Cette semaine, nous publions le texte de Françoise Durif, en réponse à l’appel à écriture d’Alain André autour du livre de Georgia Makhlouf « Les Absents » (à retrouver ici).
Mon carnet d’adresses de Françoise DURIF
E
Tu quittais ton travail et tu venais directement à la fac. Ça se voyait à tes cheveux mouillés, coiffés en arrière ; à tes mains fortes, un peu rouges, toujours très propres mais avec encore un peu de plâtre sous les ongles. Tu repartais, sans jamais t’attarder, dès la fin du cours à vingt heures.
Ton visage n’exprimait rien, ni joie, ni fatigue.
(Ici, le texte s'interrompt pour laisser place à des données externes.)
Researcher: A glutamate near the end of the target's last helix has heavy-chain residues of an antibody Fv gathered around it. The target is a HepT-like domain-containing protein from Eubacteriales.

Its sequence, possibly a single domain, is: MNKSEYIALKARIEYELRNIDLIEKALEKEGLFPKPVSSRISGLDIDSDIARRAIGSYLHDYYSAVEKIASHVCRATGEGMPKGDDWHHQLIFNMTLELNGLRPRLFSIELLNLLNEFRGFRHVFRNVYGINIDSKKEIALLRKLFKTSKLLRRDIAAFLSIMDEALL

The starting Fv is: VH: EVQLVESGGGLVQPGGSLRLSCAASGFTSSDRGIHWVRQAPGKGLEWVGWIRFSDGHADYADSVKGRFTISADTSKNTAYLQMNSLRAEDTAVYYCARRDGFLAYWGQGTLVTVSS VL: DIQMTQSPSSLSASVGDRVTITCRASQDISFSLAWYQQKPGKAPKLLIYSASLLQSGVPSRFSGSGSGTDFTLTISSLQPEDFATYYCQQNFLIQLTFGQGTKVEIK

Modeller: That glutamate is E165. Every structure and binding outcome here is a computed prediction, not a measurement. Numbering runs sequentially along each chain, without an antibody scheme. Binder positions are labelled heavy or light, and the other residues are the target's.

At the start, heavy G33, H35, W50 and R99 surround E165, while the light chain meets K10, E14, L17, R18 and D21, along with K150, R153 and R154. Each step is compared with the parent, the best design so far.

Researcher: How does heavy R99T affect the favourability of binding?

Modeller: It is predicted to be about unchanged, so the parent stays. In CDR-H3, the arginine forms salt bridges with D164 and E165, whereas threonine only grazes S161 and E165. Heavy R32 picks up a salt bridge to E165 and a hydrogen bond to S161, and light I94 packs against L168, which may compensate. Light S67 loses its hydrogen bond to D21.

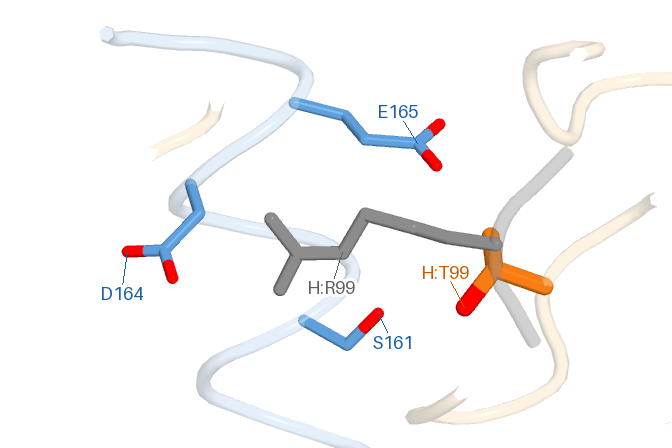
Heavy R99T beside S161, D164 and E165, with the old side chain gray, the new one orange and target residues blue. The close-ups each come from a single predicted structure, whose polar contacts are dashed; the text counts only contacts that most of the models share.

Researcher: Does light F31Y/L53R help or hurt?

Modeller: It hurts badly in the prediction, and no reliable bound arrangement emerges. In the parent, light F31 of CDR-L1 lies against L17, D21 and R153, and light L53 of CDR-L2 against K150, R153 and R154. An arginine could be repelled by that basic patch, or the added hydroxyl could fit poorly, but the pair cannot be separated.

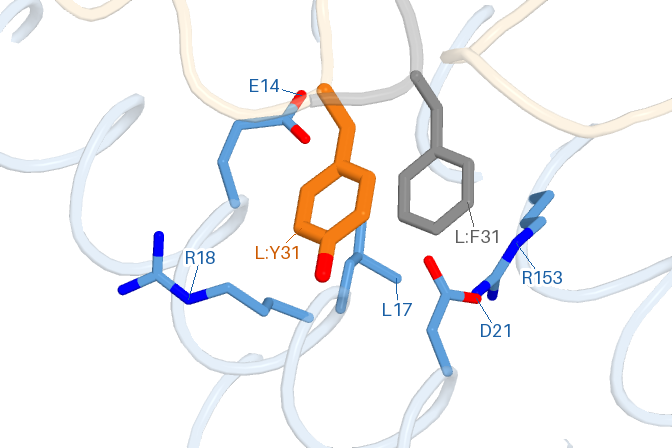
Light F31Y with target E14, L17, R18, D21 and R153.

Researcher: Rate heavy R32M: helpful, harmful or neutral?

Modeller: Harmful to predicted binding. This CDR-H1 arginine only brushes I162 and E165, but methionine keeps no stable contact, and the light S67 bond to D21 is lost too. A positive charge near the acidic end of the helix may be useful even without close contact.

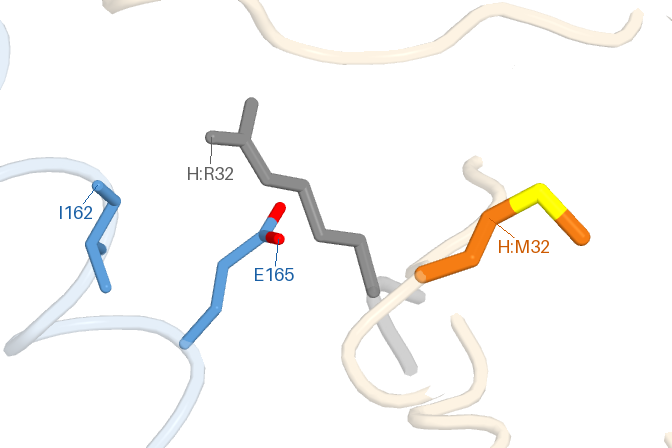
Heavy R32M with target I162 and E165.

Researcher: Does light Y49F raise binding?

Tu n’engageais jamais la conversation, mais si on te questionnait, tu répondais toujours avec gentillesse.
Tu travaillais deux fois plus que nous, parce que toi Eddy, tu apprenais, tout comme nous, le dialecte de Pékin, mais tu passais aussi davantage de temps à l’écriture des idéogrammes non simplifiés.
En cours d’année, un jour où le cours avait été annulé à la dernière minute, nous avons bavardé un moment.
Tu m’as parlé de tes chantiers, tu étais maçon, travaillant chaque jour, économisant, jusqu‘en juillet où tu partais pour un mois à Taipeh retrouver ton amie, professeur de français.
Tu avais aussi une formation en cuisine et vous aviez le projet d’ouvrir une pâtisserie française à Taipeh. Tu précisais : « Un endroit où on parlerait français ».
Au bout de nos trois années d’études, nous avons obtenu le diplôme dont nous étions si fiers.
Et nous nous sommes tous perdus de vue.
À Noël dernier, j’ai reçu une carte de Taipeh. Souhaitant simplement une bonne année.
Mais elle n’était pas signée.
J’ai repensé à toi. J’ai retrouvé les coordonnées de quelques camarades du cours de chinois, j’ai repris contact afin de les interroger, mais personne ne savait quoi que ce soit à ton sujet et personne d’autre que moi n’avait reçu de carte.